Vermeer paints slowly and methodically, placing a financial strain on the household and causing tension in his marriage to Catharina (Essie Davis), who is perpetually pregnant. His mother-in-law Maria Thins (Judy Parfitt) also lives with them, and is more pragmatic. In the privacy of his studio, Vermeer starts discussing painting techniques with Griest, and secretly asks her to help him purchase materials and mix colours. When van Ruijven demonstrates lustful intent and insists that Griest be the subject of Vermeer's next painting, the pressure on her intensifies.
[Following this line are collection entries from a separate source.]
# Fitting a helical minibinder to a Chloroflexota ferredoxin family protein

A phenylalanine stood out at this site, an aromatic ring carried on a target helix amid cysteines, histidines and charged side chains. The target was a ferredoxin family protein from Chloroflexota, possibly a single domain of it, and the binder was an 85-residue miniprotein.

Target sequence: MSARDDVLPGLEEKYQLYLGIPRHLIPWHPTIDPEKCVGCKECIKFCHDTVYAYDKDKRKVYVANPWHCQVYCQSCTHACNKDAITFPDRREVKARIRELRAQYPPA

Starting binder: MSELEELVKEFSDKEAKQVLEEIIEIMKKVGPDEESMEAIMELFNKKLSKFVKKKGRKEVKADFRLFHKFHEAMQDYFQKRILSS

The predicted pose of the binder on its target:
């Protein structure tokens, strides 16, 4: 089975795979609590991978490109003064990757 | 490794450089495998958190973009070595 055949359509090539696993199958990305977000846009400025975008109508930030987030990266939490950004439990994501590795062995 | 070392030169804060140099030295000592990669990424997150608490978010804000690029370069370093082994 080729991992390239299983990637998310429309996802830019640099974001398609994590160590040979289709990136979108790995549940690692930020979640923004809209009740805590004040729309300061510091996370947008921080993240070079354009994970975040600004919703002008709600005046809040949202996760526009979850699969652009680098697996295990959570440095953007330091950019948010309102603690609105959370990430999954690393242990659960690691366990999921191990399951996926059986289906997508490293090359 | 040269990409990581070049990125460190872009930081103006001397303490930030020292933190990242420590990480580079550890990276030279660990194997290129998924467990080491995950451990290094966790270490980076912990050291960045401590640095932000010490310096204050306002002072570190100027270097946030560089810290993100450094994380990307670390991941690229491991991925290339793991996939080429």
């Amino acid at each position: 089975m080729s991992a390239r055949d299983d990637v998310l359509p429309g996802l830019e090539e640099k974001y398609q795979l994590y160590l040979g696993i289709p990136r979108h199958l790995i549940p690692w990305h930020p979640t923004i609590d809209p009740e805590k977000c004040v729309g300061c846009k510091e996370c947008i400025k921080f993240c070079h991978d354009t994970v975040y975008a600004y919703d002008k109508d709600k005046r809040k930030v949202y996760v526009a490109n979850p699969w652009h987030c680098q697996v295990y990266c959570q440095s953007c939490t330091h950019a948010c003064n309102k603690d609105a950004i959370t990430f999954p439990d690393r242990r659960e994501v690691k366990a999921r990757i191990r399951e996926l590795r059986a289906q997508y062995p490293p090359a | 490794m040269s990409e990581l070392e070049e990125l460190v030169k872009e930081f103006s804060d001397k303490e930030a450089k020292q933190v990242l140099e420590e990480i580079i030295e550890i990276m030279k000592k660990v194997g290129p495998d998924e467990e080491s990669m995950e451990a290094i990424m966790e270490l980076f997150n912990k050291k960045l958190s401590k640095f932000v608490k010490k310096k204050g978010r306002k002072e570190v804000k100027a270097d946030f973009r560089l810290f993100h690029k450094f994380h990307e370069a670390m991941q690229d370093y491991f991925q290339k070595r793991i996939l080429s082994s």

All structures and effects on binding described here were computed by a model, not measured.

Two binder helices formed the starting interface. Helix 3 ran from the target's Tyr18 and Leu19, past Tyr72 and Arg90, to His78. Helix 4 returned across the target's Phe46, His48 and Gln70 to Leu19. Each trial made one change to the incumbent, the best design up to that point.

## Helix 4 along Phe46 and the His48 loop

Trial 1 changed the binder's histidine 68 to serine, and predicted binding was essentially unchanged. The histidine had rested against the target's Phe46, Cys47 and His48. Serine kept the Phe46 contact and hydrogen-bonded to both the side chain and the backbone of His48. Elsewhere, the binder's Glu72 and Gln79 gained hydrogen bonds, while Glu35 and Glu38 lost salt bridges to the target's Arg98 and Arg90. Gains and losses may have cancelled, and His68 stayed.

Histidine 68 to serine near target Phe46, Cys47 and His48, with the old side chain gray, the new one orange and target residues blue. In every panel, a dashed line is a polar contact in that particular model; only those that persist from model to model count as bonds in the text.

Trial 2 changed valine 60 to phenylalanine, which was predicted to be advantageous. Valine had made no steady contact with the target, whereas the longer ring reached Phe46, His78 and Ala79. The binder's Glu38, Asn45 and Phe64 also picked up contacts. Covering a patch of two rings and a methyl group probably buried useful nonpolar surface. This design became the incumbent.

An adaptation of the 1999 fictional book by Tracy Chevalier with a screenplay by Olivia Hetreed, Girl With A Pearl Earring constructs an imagined narrative around the Dutch painter's most famous work. The story of a lowly maid unintentionally causing sexual tension and becoming the subject of a masterpiece is of only average interest. Director Peter Webber therefore leans on style to enhance the substance, and for art aficionados familiar with the painter's signature elements, the movie is a treat.

Vermeer is known for interiors dominated by browns, greys, and yellows, punctuated by exotic and expensive earth-based colours including lapis, and expressive use of light. Supplemented by a sumptuous Alexandre Desplat music score, Webber designs almost every frame to resemble a Vermeer, with prominent use of candles and natural light streaming through windows, and a focus on inspirations found within the home environment.

Which is just as well. The character interactions are slow, moody, and often unfold in the silence of paintings. Scarlett Johansson as Griest floats wordlessly through Vermeer's home, her expressive eyes absorbing a better class of household than her own, her smile-incapable mouth fixed in a pouty expression as she causes tension by simply existing and obeying orders. Colin Firth equally uses an economy of words, and hides behind an artist's bottled passion to avoid revealing much of a person. The predictable outcome is plenty of pregnant pauses and soulful stares leading to...more pregnant pauses and more soulful stares.

The film does better demonstrating the mechanics of a maid's life in a European city of the 1660s. Griest's daily routine of hard scrubbing, market shopping, and ingredient chopping yields sore and blistered hands. Webber also does well teasing out a class structure of rules and limitations, wife Catherine clinging to strict applications of roles and responsibilities as a desperate emotional defence, while the Vermeer family demonstrates servile deference to patron van Ruijven, who essentially keeps them alive.

A few side plot threads add modest interest but ultimately little relevance, including the romance with butcher's son Pieter and a running (and, of course, silent) feud between Griest and one of Vermeer's daughters. Girl With A Pearl Earring is more about artistry and less about profundity, in this case a reasonable enough allocation of emphasis.